### The data
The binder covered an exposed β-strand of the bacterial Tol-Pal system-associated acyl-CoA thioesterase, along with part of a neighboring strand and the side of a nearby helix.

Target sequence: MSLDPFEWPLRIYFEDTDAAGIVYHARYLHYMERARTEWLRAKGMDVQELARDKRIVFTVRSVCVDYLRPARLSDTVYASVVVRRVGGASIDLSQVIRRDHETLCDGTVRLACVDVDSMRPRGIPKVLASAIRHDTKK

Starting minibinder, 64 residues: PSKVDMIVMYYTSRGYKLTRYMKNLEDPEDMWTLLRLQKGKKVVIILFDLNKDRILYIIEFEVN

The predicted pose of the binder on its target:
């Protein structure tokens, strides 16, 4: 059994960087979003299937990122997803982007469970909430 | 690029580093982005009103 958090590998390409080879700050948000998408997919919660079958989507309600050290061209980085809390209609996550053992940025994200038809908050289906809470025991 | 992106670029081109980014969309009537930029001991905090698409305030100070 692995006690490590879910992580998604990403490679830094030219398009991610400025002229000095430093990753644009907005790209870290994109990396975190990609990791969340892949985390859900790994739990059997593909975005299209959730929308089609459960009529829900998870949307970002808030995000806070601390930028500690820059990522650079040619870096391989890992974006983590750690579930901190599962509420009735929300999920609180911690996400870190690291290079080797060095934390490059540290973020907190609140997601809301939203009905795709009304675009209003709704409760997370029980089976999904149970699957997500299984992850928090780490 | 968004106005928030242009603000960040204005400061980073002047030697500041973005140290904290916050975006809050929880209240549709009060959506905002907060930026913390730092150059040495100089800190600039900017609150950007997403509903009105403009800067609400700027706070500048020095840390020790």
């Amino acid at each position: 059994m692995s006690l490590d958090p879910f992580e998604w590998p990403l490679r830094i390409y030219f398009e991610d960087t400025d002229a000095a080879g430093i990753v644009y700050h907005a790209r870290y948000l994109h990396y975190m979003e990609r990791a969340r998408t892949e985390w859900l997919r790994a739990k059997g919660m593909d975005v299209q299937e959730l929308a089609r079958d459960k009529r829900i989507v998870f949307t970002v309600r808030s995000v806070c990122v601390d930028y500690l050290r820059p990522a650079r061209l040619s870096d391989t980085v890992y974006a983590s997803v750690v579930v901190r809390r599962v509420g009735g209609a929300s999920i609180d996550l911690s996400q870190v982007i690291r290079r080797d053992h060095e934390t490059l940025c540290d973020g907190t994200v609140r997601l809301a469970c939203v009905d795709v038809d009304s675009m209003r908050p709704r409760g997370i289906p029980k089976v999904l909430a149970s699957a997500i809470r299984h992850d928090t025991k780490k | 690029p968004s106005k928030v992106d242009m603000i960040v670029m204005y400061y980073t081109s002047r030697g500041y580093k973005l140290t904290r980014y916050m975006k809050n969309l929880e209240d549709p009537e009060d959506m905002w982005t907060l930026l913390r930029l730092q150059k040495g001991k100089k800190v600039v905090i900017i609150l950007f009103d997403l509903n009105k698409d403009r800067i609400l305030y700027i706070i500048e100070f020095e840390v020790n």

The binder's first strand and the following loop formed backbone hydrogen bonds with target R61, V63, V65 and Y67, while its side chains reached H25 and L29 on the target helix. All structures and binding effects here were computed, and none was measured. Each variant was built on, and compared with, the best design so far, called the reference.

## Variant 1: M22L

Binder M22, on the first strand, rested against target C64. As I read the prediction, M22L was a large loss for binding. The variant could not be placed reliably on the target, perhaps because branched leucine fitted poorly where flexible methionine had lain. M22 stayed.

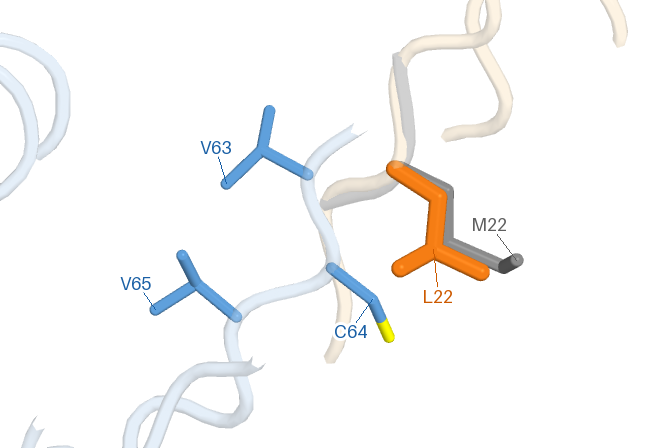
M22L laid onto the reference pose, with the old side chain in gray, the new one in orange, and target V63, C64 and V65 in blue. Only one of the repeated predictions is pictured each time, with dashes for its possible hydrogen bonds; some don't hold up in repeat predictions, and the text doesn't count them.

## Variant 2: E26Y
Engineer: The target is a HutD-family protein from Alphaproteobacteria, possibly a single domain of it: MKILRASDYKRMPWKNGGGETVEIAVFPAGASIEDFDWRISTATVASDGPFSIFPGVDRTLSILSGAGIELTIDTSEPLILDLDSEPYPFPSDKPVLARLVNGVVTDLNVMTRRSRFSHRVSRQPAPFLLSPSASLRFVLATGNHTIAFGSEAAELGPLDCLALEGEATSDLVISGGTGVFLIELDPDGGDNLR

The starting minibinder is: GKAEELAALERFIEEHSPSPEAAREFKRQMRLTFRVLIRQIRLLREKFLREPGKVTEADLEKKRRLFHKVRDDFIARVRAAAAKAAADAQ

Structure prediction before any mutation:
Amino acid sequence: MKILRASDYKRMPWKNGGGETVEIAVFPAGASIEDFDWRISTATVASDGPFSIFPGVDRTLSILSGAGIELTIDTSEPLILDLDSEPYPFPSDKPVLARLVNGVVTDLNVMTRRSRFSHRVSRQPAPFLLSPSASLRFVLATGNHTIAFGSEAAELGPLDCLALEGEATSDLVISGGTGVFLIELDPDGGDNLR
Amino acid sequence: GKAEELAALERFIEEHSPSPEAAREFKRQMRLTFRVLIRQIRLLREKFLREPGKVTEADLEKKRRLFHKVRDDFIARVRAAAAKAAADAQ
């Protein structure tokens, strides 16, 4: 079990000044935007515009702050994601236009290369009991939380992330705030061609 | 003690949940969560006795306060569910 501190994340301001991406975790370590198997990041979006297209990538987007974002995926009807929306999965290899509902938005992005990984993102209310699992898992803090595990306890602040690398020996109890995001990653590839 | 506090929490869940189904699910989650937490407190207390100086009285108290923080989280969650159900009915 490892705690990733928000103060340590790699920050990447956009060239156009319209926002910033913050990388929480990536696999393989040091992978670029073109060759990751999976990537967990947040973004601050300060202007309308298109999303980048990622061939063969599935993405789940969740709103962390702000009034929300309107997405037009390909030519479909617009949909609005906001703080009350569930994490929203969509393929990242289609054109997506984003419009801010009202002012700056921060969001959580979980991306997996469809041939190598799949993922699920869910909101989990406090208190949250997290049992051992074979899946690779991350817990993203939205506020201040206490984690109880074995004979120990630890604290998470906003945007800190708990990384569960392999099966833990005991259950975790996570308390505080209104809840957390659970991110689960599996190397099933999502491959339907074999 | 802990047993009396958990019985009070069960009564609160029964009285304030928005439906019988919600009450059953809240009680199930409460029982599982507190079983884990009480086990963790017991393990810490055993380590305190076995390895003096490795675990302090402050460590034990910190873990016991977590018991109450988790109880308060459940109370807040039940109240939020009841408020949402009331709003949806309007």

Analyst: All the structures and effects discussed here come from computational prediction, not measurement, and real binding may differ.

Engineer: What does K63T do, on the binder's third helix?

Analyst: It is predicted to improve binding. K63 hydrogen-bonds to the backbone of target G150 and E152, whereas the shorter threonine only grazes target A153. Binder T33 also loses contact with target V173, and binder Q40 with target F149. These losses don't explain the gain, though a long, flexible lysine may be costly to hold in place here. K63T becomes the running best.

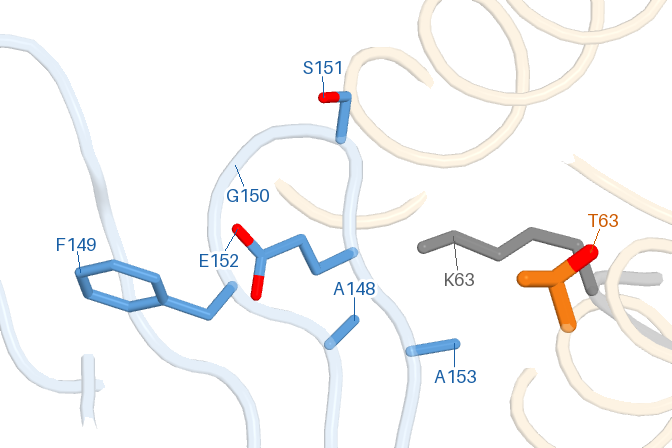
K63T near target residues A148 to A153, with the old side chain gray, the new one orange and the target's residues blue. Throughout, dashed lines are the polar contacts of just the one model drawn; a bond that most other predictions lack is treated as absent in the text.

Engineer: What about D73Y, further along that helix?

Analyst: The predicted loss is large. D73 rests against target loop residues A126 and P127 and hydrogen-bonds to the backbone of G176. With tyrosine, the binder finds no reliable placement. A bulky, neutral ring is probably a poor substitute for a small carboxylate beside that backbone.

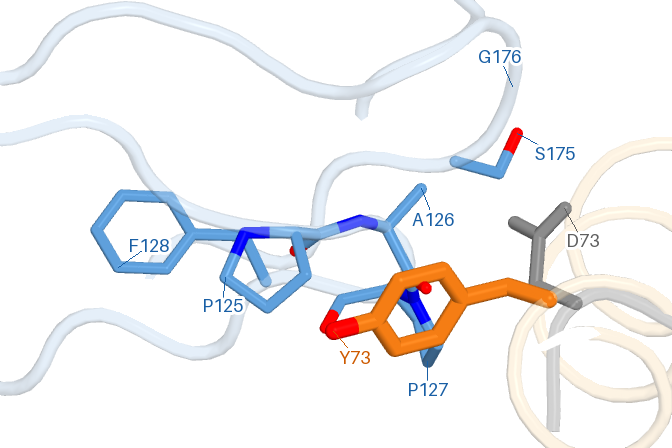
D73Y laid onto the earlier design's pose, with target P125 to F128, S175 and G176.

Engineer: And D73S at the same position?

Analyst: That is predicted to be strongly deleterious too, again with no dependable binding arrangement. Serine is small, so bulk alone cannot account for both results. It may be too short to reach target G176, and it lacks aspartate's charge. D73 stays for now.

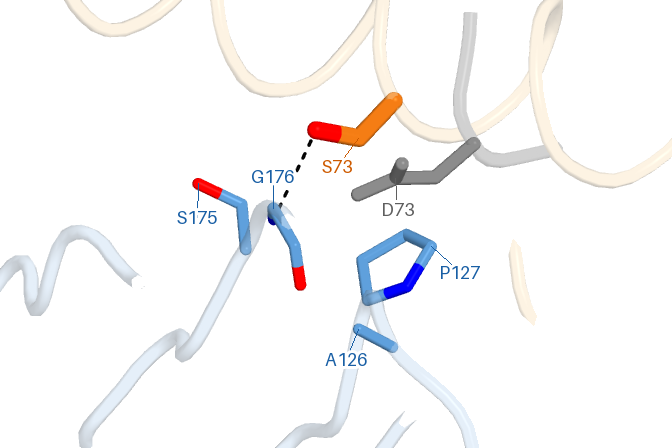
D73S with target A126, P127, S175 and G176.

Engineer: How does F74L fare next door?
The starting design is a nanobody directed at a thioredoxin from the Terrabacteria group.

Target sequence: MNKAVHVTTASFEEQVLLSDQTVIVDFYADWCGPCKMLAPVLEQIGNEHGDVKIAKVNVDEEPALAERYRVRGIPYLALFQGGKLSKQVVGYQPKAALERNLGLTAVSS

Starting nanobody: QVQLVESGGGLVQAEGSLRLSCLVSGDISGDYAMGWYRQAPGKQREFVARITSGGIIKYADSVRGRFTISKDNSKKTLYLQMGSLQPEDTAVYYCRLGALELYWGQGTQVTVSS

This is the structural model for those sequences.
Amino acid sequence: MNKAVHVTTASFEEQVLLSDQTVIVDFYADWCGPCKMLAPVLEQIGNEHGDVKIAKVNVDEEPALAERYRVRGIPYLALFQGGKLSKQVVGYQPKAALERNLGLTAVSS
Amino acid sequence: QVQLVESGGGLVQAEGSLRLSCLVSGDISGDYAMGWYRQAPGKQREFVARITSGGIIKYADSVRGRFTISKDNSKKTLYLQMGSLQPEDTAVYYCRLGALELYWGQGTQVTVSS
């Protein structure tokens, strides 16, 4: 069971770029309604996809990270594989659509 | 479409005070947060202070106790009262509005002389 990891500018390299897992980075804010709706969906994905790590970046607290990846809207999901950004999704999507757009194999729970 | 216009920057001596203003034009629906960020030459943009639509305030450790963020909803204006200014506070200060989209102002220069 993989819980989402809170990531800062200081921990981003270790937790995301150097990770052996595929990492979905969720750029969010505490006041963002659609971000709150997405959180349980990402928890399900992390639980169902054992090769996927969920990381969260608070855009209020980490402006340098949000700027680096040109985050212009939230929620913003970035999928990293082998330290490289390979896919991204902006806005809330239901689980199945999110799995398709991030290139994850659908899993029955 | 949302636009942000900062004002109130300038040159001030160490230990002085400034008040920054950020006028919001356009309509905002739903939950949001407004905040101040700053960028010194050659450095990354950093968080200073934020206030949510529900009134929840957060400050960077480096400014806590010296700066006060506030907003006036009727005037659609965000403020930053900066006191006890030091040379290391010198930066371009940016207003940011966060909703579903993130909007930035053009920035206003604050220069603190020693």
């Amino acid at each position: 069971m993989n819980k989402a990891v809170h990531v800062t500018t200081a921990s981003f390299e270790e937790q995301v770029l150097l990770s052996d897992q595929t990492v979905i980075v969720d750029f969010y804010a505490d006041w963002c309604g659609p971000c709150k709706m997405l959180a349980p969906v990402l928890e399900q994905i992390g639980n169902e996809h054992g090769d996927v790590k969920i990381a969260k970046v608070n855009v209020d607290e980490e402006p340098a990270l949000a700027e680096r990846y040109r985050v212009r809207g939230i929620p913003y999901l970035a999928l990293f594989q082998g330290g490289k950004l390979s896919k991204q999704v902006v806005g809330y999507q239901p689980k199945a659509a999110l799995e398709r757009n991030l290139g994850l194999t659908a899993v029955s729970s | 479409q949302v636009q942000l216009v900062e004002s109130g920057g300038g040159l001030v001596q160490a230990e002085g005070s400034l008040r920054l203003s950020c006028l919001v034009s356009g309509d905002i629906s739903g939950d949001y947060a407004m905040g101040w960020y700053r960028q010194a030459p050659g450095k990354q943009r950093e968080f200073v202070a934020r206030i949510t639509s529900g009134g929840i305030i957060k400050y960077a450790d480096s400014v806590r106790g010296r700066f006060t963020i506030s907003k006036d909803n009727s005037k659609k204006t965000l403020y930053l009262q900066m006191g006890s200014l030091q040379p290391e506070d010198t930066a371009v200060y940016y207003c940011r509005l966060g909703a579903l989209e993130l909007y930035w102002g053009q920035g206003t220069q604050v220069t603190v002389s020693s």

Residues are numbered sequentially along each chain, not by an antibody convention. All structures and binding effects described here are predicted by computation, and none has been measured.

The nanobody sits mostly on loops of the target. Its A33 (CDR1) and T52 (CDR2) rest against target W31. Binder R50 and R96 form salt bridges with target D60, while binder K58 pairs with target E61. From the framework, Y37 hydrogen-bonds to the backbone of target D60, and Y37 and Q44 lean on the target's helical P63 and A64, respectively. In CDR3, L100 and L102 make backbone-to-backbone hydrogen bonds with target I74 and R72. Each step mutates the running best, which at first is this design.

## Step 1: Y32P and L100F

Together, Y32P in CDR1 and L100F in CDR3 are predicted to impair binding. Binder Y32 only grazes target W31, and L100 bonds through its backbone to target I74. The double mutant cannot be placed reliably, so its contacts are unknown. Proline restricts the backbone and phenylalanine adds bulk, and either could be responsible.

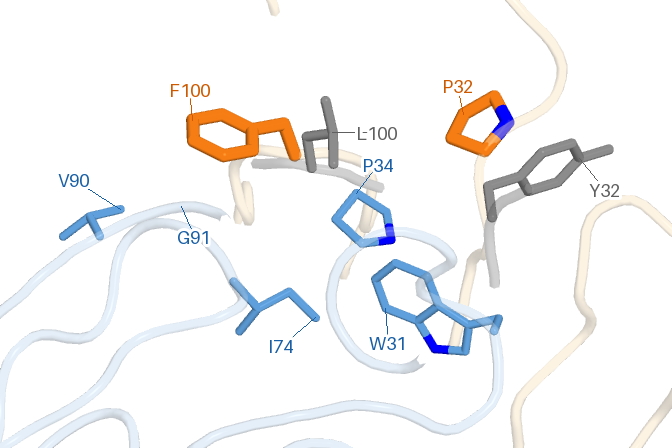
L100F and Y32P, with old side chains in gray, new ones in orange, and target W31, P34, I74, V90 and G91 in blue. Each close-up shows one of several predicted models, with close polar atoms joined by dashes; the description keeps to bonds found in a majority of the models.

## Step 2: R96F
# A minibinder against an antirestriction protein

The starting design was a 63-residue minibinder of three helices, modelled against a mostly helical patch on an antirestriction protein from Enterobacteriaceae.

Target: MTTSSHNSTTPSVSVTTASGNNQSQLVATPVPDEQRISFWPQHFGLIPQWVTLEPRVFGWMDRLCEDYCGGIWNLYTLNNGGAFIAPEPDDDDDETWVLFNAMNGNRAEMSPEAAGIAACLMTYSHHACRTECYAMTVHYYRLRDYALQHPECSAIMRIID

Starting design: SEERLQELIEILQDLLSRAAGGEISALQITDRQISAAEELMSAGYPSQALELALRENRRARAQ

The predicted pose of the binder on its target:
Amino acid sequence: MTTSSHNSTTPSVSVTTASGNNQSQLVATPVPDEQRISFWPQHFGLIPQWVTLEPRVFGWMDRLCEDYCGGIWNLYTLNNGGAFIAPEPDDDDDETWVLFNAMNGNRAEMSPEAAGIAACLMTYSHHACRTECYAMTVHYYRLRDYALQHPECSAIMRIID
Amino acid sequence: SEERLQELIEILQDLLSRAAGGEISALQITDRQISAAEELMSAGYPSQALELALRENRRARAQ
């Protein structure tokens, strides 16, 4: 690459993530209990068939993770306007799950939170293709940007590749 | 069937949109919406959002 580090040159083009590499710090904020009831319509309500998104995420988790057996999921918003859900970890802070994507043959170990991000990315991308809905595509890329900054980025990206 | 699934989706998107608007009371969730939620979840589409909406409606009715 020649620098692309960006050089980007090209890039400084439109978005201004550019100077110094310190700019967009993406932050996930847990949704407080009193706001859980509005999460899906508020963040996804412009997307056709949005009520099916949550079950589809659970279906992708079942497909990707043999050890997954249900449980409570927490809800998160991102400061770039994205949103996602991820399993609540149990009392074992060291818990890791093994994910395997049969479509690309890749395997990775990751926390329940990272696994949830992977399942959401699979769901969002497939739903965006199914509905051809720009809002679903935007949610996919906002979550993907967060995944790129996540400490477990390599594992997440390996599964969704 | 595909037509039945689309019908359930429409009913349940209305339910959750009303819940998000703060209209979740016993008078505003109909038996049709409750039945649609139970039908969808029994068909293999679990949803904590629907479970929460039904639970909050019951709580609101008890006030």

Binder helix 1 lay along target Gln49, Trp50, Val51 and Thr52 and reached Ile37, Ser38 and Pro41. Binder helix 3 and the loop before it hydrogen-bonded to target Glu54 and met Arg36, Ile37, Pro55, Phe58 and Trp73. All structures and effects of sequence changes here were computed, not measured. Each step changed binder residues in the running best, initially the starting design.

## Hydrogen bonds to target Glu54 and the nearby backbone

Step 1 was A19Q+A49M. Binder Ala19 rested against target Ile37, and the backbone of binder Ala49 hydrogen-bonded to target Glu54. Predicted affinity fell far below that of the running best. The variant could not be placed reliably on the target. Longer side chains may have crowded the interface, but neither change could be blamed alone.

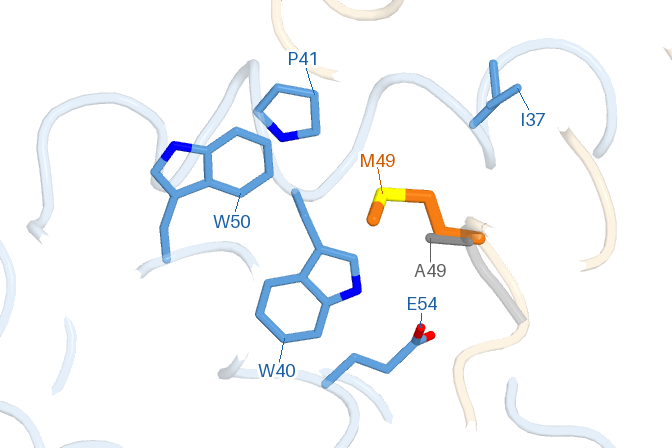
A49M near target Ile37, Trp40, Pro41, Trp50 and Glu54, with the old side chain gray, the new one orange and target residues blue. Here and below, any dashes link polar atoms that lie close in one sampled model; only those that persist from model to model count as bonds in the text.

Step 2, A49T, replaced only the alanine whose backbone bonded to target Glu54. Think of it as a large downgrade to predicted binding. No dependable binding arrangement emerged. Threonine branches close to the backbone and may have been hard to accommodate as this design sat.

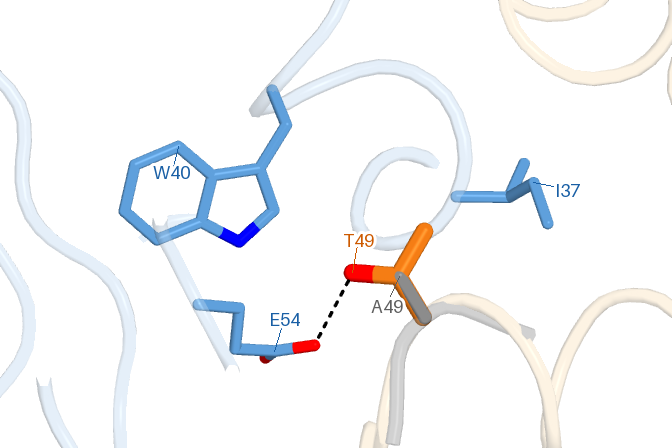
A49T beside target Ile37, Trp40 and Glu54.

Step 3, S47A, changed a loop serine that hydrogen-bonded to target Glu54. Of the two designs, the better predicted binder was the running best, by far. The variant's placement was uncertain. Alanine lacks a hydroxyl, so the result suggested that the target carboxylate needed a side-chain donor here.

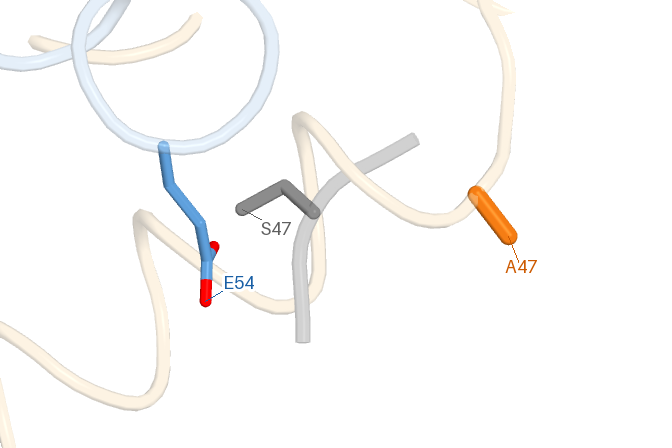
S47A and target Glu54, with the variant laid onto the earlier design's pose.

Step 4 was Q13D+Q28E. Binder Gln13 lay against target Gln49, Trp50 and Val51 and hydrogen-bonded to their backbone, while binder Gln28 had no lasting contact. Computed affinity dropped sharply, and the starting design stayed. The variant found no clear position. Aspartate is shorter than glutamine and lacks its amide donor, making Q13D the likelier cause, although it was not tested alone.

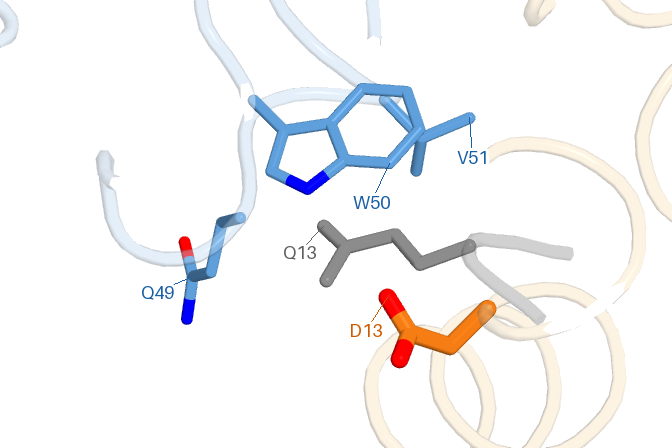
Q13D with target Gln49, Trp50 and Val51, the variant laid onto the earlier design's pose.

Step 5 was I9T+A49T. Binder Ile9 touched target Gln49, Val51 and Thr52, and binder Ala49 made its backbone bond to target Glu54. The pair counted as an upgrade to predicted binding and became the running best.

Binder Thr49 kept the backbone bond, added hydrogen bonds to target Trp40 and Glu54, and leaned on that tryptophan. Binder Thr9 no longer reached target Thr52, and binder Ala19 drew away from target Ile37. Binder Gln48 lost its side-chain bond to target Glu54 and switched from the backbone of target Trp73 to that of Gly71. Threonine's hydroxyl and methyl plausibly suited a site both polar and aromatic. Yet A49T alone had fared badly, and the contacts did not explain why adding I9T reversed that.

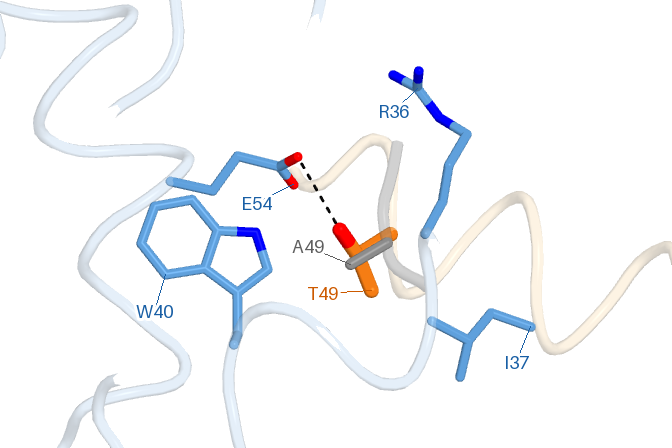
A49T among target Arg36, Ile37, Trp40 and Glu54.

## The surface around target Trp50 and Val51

### What you need to do
Pictures must be left out. Repeat exactly the lines from the one containing "Binder Thr49 kept" through the final line of the data.

### Answer space
Binder Thr49 kept the backbone bond, added hydrogen bonds to target Trp40 and Glu54, and leaned on that tryptophan. Binder Thr9 no longer reached target Thr52, and binder Ala19 drew away from target Ile37. Binder Gln48 lost its side-chain bond to target Glu54 and switched from the backbone of target Trp73 to that of Gly71. Threonine's hydroxyl and methyl plausibly suited a site both polar and aromatic. Yet A49T alone had fared badly, and the contacts did not explain why adding I9T reversed that.

A49T among target Arg36, Ile37, Trp40 and Glu54.

## The surface around target Trp50 and Val51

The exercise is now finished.